Why the normal API fails at scale
Suppose you want every diabetic patient's HbA1c for a population health programme. With plain FHIR you'd page through search results, resource by resource, over HTTPS. For 500,000 patients that is millions of requests. Your API falls over, the EHR vendor rate-limits you, and the job takes days.
The problem isn't that FHIR is slow. It's that you're using a transactional interface for an analytical job — the same category error as running a report against a live OLTP database.
Bulk Data (Flat FHIR)
The Bulk Data specification takes a different shape entirely:
- You kick off an export —
$exportat system, patient or group level. - The server says "working on it" and gives you a status URL. The request is asynchronous — this is the key move.
- You poll the status until it's done.
- You get back a set of NDJSON files — newline-delimited JSON, one resource per line — usually as signed URLs to cloud storage.
NDJSON is the tell. It's not a pretty API response; it's a bulk file format that streams cleanly into a data warehouse, Spark job, or OMOP ETL. Bulk Data isn't "FHIR but faster" — it's FHIR admitting that analytics is a different problem and handing you a file.
This is what powers population health, quality measures, research extracts, and in the US the payer-to-payer and provider directory obligations behind the interoperability rules.
Subscriptions
The other gap: polling is a terrible way to learn that something happened. Asking "any new results?" every thirty seconds is expensive, slow, and mostly returns nothing.
A Subscription inverts it: you register a criterion — "tell me when an Observation with this code is created for this patient" — and the server notifies you.

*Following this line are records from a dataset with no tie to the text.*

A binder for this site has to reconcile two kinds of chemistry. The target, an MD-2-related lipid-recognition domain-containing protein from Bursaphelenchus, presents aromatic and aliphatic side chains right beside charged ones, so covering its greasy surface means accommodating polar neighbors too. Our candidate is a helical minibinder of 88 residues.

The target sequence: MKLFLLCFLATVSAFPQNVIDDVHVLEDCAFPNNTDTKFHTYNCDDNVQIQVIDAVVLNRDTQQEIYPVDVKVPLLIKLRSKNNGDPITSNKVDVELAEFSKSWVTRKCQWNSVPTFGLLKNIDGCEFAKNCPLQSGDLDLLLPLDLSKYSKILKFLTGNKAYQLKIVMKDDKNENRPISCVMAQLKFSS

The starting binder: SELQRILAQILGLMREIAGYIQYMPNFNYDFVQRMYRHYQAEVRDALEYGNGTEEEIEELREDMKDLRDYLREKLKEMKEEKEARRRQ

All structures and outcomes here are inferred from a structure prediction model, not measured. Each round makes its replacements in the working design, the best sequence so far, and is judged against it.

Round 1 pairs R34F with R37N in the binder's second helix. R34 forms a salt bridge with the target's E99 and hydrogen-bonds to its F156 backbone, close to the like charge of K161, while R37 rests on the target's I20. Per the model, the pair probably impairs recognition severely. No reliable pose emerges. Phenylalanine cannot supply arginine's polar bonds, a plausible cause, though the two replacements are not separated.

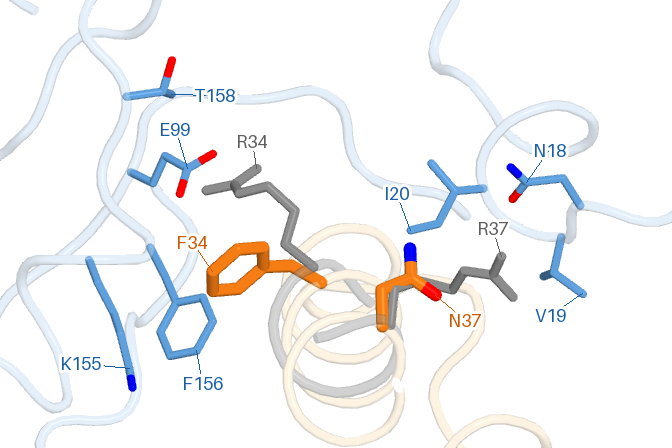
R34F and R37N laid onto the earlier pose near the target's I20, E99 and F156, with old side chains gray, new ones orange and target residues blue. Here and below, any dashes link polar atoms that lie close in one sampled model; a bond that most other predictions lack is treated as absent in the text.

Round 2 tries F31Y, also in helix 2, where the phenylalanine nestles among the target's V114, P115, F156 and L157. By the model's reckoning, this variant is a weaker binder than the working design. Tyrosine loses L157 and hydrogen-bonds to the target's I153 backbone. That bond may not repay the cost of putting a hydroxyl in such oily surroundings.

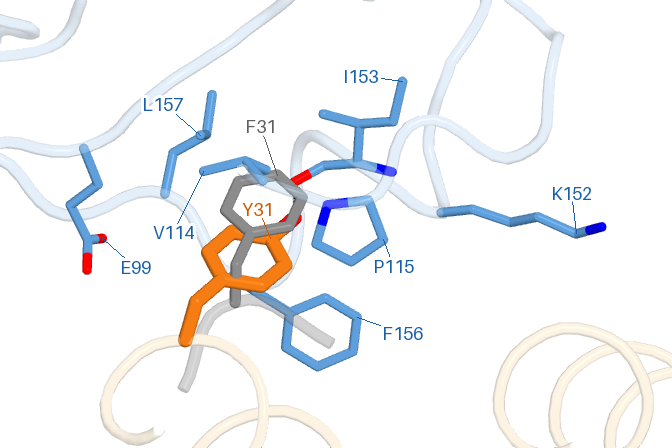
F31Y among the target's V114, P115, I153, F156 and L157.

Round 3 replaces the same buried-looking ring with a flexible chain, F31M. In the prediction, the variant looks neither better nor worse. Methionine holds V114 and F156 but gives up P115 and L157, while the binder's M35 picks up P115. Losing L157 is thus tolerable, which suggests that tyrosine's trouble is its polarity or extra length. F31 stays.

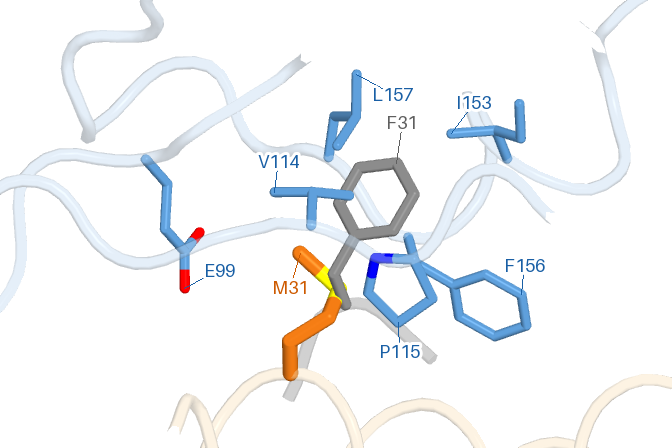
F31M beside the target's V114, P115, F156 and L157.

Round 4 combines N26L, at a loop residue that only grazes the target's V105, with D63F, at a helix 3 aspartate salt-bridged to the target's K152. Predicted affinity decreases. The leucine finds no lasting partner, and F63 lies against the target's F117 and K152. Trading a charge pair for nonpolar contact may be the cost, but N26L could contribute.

Push, not pull. It is FHIR's answer to what HL7 v2 always did naturally, because v2 was event-driven from birth. Subscriptions are, in a real sense, FHIR rediscovering why ADT feeds exist.
Worth knowing: the R4 Subscription resource was reworked substantially for R5 into a topic-based model, and the Subscriptions R5 Backport IG brings that design to R4 servers. So "does it support Subscriptions?" is an ambiguous question — ask which model, and pin the IG version like the dependency it is.
The security bit that gets skipped
Bulk export is a de facto data-extraction pipe for an entire population. That deserves more thought than a normal API call, and rarely gets it:
- SMART Backend Services authorisation exists precisely because there's no user clicking "allow" — it's system-to-system, so the trust is entirely in the client credential.
- The output URLs are frequently pre-signed cloud links. Anyone holding the link holds the data. Expiry and scope are load-bearing.
- Exports land in a warehouse, and the warehouse now holds identifiable health data — usually under weaker controls than the EHR it came from. That's where breaches happen.
- Under DPDP or a consent-artefact regime, "we exported the population" needs a lawful basis per patient. A bulk pipe makes it very easy to move data at a scale the consent never contemplated.
The rule of thumb: the easier the extraction, the more the governance has to carry. Bulk Data made the extraction easy.